2 HALL J: This is an application for an extension of time to apply for leave to appeal against sentence.
3 On 27 November 2012 the appellant pleaded guilty to an indictment containing one count of burglary. He also pleaded guilty to a charge of stealing a motor vehicle that was dealt with at the same time pursuant to s 32 of the Sentencing Act 1995 (WA). These convictions caused the breach of a conditional release order imposed on 13 March 2012 for minor drug offences.
4 The appellant was sentenced to 2 years' imprisonment in respect of the burglary offence, 6 months' imprisonment cumulative for stealing the motor vehicle and was fined for the offences for which the conditional release order had been imposed. The total effective sentence of 2 years and 6 months was backdated to 20 September 2012 and an order was made that the appellant be eligible for parole.

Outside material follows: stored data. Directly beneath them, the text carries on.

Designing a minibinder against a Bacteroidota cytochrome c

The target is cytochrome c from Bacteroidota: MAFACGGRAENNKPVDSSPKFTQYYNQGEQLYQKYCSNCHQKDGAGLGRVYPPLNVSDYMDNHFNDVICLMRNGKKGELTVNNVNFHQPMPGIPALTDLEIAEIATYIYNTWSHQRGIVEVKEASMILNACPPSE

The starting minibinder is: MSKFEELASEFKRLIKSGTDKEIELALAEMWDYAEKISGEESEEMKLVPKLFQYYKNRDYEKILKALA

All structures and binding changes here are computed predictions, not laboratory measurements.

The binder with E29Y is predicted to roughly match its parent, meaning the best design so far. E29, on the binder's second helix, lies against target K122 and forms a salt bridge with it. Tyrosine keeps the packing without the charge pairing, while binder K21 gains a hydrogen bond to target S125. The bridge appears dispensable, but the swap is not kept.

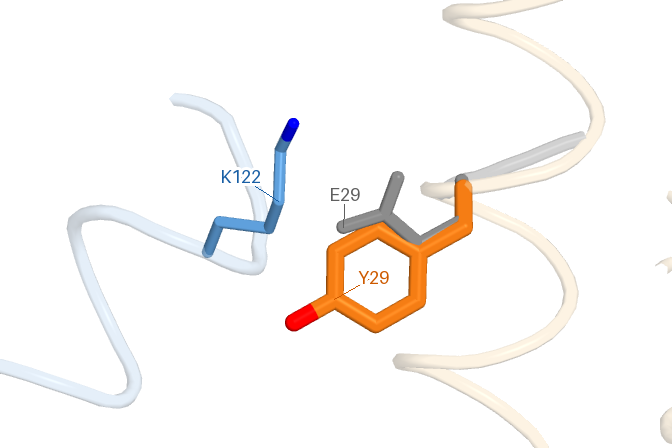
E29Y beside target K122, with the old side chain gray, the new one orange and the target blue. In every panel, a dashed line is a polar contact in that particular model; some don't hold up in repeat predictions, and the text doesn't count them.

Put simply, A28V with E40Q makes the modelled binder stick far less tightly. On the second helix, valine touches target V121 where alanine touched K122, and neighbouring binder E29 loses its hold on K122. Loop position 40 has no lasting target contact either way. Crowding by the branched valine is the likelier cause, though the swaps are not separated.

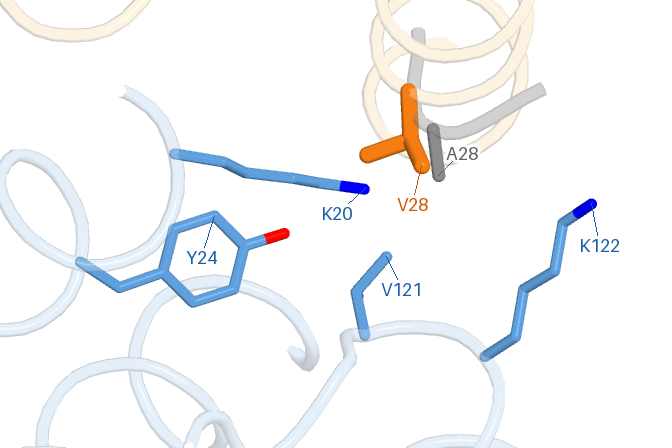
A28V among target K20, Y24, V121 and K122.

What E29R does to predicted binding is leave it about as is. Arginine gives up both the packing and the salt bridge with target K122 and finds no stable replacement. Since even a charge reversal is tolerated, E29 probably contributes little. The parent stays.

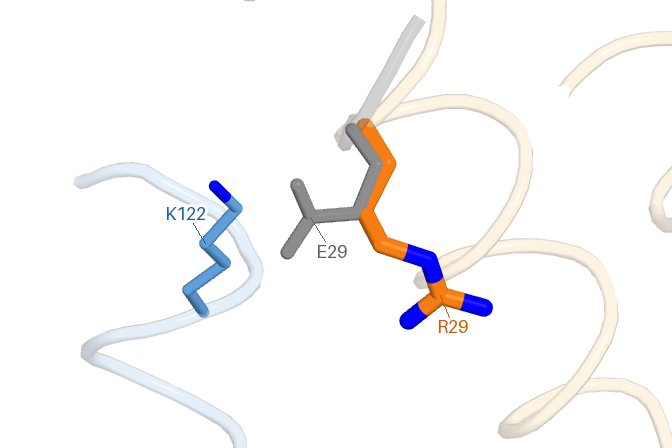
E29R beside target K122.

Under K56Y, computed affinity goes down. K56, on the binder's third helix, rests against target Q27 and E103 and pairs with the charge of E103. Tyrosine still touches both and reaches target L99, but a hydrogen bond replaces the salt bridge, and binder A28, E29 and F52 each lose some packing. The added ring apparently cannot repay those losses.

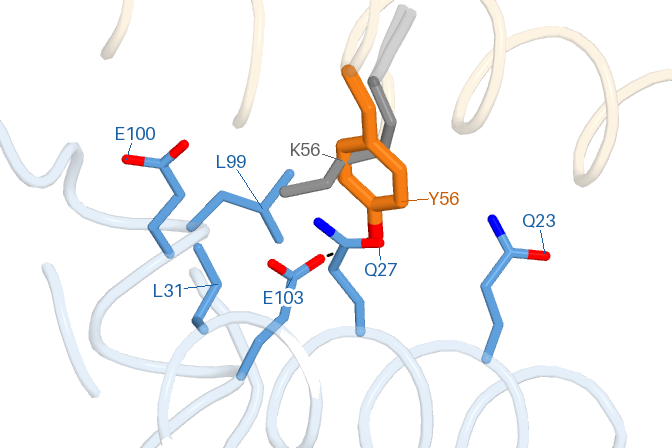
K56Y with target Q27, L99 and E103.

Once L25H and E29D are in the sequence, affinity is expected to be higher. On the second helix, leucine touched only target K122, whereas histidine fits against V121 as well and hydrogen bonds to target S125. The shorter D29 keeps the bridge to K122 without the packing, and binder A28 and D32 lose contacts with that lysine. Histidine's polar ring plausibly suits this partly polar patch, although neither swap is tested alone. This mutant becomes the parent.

5 The appellant did not file a notice of appeal until 22 January 2013 and thus requires an extension of time. It is convenient to deal with the merits of the application for leave to appeal before considering the application for an extension.
Facts
6 There is no dispute as to the facts.
7 Sometime between 8.00 am and 4.00 pm on Wednesday, 27 June 2012 the appellant went to the home of the complainant, Ms Hoai Nhung Nguyen, in Leederville. He had previously been in a domestic relationship with Ms Nguyen which had ended some months earlier.
8 The appellant entered the premises by forcing open a rear door. He then went to Ms Nguyen's bedroom and placed some of her personal effects into suitcases. Amongst these personal items were Ms Nguyen's passport, several pairs of shoes, several handbags, purses, personal papers, perfumes and sunglasses.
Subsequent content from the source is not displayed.